:: EXERCISE MATERIAL ::

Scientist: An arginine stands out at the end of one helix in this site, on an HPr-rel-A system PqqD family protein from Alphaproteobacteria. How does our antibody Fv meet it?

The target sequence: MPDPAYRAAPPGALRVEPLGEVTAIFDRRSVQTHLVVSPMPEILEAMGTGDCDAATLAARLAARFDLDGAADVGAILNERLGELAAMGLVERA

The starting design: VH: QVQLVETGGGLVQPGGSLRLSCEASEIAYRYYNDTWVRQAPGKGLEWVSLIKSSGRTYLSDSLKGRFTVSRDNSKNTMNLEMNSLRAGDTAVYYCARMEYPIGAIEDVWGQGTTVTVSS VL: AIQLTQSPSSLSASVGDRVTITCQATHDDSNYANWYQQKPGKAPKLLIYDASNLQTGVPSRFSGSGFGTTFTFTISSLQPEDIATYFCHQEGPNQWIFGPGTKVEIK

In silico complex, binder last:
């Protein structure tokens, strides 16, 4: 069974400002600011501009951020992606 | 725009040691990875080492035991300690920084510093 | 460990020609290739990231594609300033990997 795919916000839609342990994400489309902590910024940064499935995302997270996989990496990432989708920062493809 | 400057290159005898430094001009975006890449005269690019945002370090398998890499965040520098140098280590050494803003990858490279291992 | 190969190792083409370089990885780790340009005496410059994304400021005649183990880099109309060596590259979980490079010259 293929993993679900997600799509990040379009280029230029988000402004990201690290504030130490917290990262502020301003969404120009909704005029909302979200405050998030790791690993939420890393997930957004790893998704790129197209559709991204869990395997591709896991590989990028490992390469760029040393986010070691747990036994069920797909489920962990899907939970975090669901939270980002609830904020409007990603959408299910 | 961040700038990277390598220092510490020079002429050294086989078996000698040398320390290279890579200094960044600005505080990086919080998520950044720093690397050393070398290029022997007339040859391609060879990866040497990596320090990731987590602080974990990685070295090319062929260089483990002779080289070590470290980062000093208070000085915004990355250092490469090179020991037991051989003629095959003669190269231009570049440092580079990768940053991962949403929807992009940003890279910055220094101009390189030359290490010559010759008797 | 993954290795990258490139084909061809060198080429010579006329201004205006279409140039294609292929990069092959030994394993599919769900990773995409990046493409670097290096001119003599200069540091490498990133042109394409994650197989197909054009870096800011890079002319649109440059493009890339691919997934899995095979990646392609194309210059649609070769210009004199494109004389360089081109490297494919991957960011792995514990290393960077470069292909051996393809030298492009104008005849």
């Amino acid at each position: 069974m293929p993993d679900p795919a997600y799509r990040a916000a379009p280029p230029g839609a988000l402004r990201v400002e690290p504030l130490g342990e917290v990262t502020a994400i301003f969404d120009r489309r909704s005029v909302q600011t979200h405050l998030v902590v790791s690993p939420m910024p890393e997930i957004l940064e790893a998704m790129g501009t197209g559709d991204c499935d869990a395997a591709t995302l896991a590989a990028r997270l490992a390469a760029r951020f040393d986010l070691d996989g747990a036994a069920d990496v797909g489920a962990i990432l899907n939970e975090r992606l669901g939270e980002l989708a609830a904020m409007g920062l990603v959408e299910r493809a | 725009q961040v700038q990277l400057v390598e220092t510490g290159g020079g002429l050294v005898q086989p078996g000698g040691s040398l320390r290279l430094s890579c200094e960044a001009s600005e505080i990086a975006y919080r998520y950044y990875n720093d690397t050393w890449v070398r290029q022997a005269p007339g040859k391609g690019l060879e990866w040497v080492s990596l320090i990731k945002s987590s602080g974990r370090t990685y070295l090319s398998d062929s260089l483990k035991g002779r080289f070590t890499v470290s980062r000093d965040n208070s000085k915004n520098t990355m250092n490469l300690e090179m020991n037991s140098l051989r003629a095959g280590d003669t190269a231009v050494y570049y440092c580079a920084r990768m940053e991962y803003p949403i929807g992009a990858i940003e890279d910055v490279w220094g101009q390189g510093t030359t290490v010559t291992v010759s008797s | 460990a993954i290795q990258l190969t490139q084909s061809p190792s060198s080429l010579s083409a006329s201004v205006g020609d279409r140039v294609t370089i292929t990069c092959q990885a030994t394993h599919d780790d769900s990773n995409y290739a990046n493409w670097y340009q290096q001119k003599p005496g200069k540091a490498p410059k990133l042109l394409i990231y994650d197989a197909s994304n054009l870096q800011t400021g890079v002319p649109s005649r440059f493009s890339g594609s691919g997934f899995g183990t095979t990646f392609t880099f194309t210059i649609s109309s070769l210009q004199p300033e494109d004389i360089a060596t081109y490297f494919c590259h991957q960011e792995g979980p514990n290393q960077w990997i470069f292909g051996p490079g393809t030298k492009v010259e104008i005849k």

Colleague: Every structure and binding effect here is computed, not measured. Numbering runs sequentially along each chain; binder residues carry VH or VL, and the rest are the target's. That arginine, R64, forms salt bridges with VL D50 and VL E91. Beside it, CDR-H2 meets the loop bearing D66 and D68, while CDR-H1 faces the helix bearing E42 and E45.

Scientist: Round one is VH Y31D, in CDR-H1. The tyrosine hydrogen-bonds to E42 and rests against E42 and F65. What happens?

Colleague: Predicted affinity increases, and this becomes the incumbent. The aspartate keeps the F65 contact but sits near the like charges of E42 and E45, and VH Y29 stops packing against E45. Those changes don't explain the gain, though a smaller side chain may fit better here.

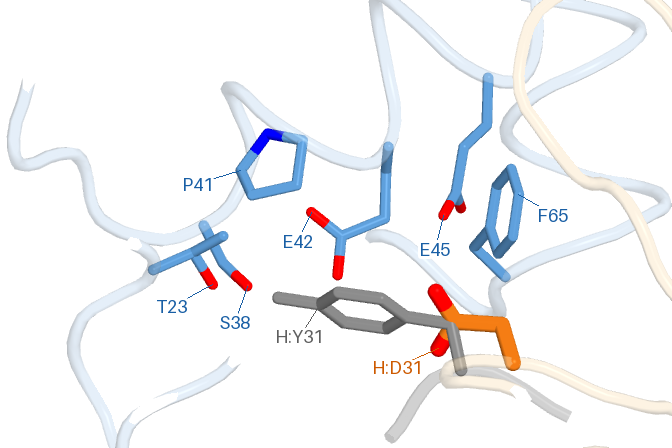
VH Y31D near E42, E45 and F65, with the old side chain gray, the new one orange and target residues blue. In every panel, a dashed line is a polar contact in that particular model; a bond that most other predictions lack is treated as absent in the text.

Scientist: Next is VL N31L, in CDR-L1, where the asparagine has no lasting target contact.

:::

EXERCISE – Extract every line from the records above that contains the word "chain".

YOUR SOLUTION –
Colleague: Every structure and binding effect here is computed, not measured. Numbering runs sequentially along each chain; binder residues carry VH or VL, and the rest are the target's. That arginine, R64, forms salt bridges with VL D50 and VL E91. Beside it, CDR-H2 meets the loop bearing D66 and D68, while CDR-H1 faces the helix bearing E42 and E45.
Colleague: Predicted affinity increases, and this becomes the incumbent. The aspartate keeps the F65 contact but sits near the like charges of E42 and E45, and VH Y29 stops packing against E45. Those changes don't explain the gain, though a smaller side chain may fit better here.
VH Y31D near E42, E45 and F65, with the old side chain gray, the new one orange and target residues blue. In every panel, a dashed line is a polar contact in that particular model; a bond that most other predictions lack is treated as absent in the text.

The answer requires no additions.